Pohl, who spoke to the Review-Journal from the Netherlands, said the effects of the drug also can be magnified by alcohol.

A 2015 study published in World Psychiatry of 960 Finnish adults and teens convicted of homicide showed that their odds of killing were 45 percent higher during time periods when they were on benzodiazepines.

A year earlier, the Australian and New Zealand Journal of Psychiatry published a study titled, “Benzodiazepine Use and Aggressive Behavior.” The authors wrote: “It appears that benzodiazepine use is moderately associated with subsequent aggressive behavior.”

.... Questions have long swirled around whether psychiatric drugs are linked to mass school shootings in the United States, though researchers have yet to find a definitive connections, despite several studies.

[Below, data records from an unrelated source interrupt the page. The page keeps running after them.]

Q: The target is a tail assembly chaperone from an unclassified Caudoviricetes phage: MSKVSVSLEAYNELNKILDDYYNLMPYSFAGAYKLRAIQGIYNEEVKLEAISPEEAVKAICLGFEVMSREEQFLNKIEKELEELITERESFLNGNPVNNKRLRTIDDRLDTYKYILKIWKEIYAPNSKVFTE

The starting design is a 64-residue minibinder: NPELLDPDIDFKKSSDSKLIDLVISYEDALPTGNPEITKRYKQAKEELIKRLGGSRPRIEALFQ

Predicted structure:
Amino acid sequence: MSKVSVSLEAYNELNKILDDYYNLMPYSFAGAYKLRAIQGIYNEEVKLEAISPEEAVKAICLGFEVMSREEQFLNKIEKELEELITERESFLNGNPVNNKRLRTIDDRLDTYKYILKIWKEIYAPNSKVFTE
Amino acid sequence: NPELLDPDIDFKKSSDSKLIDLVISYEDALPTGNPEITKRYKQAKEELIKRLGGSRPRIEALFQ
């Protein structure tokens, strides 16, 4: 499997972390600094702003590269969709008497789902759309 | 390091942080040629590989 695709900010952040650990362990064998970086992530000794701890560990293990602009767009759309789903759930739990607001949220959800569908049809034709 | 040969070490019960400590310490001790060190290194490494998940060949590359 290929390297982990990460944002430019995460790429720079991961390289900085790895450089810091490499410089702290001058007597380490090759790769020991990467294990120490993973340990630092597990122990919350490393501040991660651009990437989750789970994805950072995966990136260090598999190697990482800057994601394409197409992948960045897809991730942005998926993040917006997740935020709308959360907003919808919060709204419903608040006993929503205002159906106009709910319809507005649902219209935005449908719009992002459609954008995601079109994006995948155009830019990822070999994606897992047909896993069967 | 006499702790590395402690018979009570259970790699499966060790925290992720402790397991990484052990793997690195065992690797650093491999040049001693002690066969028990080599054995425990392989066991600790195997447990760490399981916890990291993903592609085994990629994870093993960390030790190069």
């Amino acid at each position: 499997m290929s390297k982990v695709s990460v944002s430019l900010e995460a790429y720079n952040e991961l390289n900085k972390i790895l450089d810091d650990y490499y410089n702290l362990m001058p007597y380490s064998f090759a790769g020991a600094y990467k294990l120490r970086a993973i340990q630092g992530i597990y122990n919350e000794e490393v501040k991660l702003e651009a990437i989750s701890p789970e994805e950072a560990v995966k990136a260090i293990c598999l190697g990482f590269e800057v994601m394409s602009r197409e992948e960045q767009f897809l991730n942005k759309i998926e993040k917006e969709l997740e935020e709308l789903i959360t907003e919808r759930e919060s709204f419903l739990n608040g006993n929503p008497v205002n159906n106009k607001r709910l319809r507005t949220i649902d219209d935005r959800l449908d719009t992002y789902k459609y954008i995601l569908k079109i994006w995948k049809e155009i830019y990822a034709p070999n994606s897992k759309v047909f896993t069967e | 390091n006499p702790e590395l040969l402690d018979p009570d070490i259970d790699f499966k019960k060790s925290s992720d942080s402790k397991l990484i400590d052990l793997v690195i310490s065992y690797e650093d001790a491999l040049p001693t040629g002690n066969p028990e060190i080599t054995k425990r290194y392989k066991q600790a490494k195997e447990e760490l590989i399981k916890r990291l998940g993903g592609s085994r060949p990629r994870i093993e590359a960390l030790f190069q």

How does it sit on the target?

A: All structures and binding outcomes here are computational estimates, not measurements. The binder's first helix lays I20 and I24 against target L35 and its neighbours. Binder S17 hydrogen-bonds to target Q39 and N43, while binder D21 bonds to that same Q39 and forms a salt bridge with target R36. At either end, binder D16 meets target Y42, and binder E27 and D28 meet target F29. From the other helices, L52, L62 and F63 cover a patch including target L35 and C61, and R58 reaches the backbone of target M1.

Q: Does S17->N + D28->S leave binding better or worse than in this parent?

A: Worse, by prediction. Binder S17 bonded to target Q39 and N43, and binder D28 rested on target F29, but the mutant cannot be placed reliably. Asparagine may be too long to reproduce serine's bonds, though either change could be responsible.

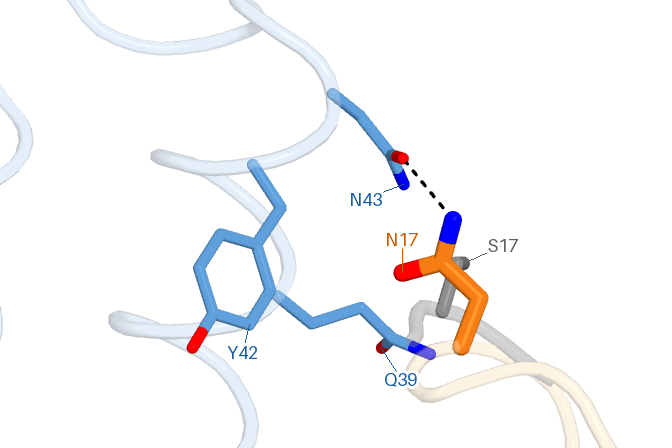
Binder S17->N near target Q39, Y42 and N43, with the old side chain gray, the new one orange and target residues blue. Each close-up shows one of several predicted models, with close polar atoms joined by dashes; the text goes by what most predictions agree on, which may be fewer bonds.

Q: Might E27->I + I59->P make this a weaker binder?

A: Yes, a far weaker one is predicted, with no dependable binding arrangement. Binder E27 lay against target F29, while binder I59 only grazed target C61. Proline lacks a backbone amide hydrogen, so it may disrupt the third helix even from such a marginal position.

Progressive Review, 2014  The growth in school shootings is a fairly new phenomenon while guns aren't. Why is there so little discussion of other possible causes such as bad reactions to psychiatric drugs (with which many school shooters were being treated), the growth of violent video games & movies, the collapse of American culture generally and the stressful rise of test driven public education?


Daily Mail, UK, 2014  - An Oxford University study found that men – and women – in their late teens and early 20s – were almost 50 per cent more likely to be convicted of offences from assault to murder when taking SSRI drugs.

This family of anti-depressants includes Prozac, as well as Seroxat, Lustral, Cipralex and Cipramil, the most commonly prescribed of the pills.

One in eight Britons takes SSRIs each year – and the number of prescription has doubled in the last decade.

Meanwhile in the US around 11 per cent of people aged 12 and over take antidepressants, including SSRIs, according to the US Centres for Disease Control and Prevention.  


Chicago Tribune, 2017 - Late in his senior year of high school, James Fields Jr. was excitedly mapping his future, hoping to join the Army right after graduation. Although his political and social views ran counter to American values – he much preferred authoritarianism and the racial purity dogma of the Third Reich – Fields looked forward to soldiering in democracy’s most powerful military.

That’s how Derek Weimer, his favorite teacher in 2015, remembers it.

Then one day in that spring semester, Fields told Weimer that the Army had turned him down for a reason related to his psychiatric history, Weimer recalled this week. Weimer wasn’t surprised by the rejection, he said, because Fields had confided to him a year earlier that he suffered from schizophrenia and was being treated with drugs to control his illness.

Now Fields, 20, is charged with a deadly act of automotive fury amid the violent clashes Aug. 12 between white-nationalist demonstrators and counterprotesters in Charlottesville, Virginia.

Weimer, a former officer in the Kentucky National Guard who taught Fields in a class called America’s Modern Wars, had encouraged his military aspirations and tried to steer him away from neo-Nazism.

“He talked about being an infantryman or possibly a military policeman,” Weimer said. “He wasn’t really an emotional guy, so he wasn’t super in the dumps” about the Army’s decision. “He was just like, ‘Hey, they turned me down.’ He said he had a history of taking ant-ipsychotic meds, and the way his recruiter explained it, he had to be off those meds for a certain amount of time before they’d consider him.”

1 comment:

Anonymous said...

Aggressive violence is a chosen behavior, not an involuntary one. People who've learned to make violence their first resort, and who are not psychotic or psychopathic, should indeed not be prescribed substances that mute what inhibitions they have.

But that presumes that they have medical prescribers who know them well enough to prescribe for them thoughtfully, something actually prevented by today's industrialised medical system.